咣当一声,在锦衣卫的衙门公堂上逍遥了不少年头的钱宁,如今被江彬一脚踹翻了下去,就此沦作了诏狱大牢里一个不见天日的重囚。他有没有去亲自体验一把那些自己平日耳熟能详的酷烈刑罚,其间细节后人实在不得而知。倒是没关的太久,在次年世宗嘉靖帝厚熜继位以后,就给他判了个磔刑,千刀万剐凌迟处死。至于他的家人,养子钱杰等十一人全部被斩,只有小儿子永安因为年纪太小幸得不死,余下所有妻妾则悉数被发配给了功臣家为奴。
不过,朱厚照为什么没有亲自敲定钱宁的判决呢?这是因为他这会儿身体状况已经大不如前,实在难以支撑下去了。正德十六年的正月,朱厚照循例跑到京城郊外主持郊祀大典——循的是大明朝祖例,不是他正德朝的例。他一年到头哪有干过什么正经事——走到半路上忽然吐血不止,一头晕死了过去。大臣们吓得面无人色,让太监们七手八脚地把他抬到了轿子上,浩荡的车銮掉转方向一溜烟地跑回到了紫禁城,依旧住进豹房,转身赶紧招集所有的太医来替皇帝诊断病情。

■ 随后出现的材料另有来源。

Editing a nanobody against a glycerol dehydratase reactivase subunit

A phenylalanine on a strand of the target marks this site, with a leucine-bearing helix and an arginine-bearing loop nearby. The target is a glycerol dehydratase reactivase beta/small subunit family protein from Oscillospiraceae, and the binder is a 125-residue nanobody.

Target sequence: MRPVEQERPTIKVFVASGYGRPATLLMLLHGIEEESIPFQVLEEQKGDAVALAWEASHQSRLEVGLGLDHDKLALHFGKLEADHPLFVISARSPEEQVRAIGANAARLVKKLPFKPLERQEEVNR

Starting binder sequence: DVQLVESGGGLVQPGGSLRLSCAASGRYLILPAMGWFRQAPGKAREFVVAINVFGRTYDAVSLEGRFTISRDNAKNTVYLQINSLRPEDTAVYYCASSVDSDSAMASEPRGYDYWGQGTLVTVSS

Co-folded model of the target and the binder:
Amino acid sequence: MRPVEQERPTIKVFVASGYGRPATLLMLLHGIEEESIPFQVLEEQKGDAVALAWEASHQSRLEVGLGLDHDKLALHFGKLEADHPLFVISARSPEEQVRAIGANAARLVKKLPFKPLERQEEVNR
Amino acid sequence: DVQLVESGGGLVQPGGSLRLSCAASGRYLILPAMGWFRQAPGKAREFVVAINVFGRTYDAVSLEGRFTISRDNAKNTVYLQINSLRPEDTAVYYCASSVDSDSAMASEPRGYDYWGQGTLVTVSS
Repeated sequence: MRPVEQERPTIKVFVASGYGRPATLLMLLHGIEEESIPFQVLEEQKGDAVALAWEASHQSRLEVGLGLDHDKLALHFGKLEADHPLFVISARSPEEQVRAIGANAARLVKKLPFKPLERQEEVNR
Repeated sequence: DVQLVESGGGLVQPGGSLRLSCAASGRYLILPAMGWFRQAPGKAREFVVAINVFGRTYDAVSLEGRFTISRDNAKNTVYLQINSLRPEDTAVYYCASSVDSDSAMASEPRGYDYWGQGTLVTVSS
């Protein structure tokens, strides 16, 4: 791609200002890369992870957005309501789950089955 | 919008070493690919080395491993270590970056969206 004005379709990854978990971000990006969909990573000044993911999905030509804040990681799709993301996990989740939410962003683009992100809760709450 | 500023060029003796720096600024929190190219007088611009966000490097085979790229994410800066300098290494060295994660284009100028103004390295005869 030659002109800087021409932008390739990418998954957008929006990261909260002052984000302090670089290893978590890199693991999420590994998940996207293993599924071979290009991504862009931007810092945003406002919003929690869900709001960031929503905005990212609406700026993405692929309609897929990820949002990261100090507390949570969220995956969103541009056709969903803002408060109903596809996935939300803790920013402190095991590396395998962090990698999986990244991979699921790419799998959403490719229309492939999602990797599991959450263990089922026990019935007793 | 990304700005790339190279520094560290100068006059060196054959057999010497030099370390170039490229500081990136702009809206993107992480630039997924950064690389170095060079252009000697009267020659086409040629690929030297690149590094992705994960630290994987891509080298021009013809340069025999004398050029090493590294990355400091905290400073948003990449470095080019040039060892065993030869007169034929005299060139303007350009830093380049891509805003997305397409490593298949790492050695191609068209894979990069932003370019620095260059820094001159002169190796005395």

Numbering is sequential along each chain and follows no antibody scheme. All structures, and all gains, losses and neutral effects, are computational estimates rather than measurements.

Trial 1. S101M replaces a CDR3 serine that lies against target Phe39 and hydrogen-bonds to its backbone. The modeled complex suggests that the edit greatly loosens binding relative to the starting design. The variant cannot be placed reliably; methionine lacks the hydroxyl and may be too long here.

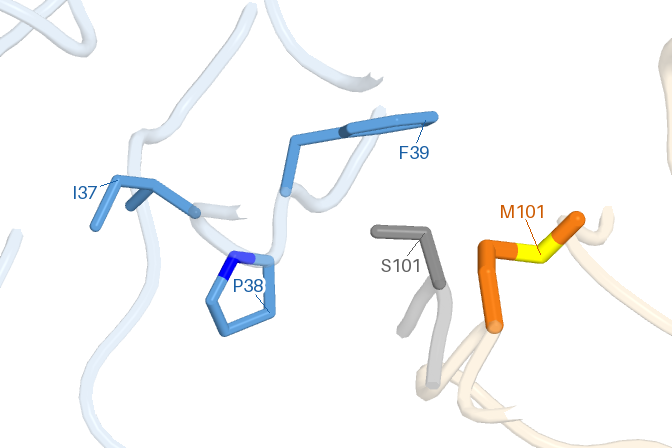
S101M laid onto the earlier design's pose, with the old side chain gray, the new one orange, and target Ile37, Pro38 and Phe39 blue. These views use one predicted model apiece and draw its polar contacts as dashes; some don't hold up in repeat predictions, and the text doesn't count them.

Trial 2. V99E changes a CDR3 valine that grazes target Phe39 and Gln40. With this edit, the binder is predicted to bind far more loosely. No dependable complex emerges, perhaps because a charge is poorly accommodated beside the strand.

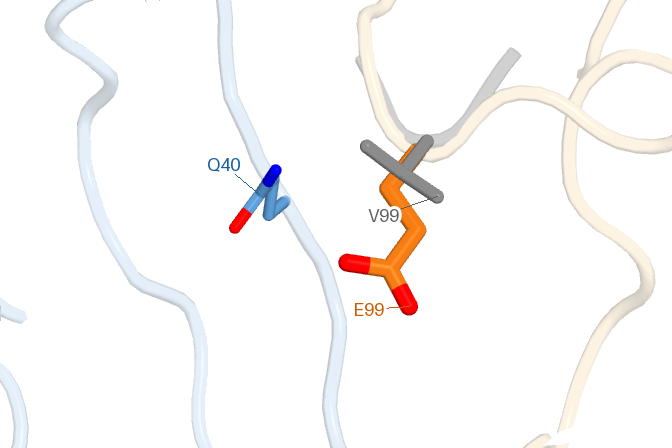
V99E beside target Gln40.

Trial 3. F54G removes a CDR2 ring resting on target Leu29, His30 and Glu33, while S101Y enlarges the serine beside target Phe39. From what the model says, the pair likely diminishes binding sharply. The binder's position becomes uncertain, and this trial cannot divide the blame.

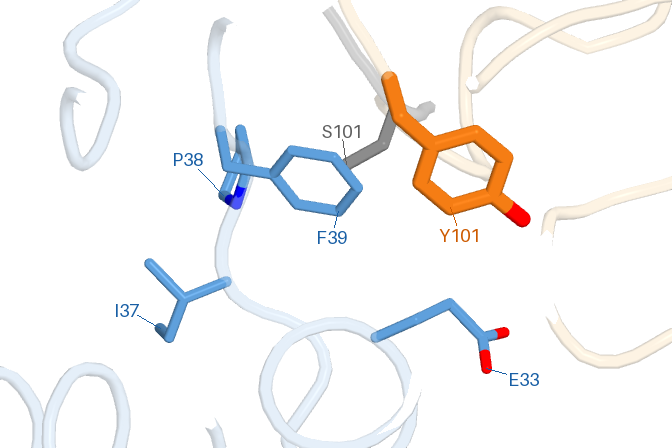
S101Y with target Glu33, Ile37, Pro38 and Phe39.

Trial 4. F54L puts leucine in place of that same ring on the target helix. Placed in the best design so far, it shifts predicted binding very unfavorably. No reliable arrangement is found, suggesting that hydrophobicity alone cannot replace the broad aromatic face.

其实不用诊,到底怎么回事,朱厚照自个儿最清楚。“南征”的时候,他在清江浦这个地方喜欢上了钓鱼,时常驾着小船跑去自得其乐。也是命中注定,一次不小心失足落水,在冬天刺骨冰凉的湖水里泡了半天,最后被陪侍的锦衣卫和太监们跳下水去把他捞了起来,因此感染了风寒——寻常人倒还好些,关键是朱厚照这么多年来纵欲过度,表面看起来生龙活虎,身子里早就淘虚了。偏他还不知收敛,继续过着自己酒池肉林的神仙日子,精神每况愈下,回到北京先是吐了这滩血,没过得几天功夫,竟然就恶化到了不能起床走路的地步。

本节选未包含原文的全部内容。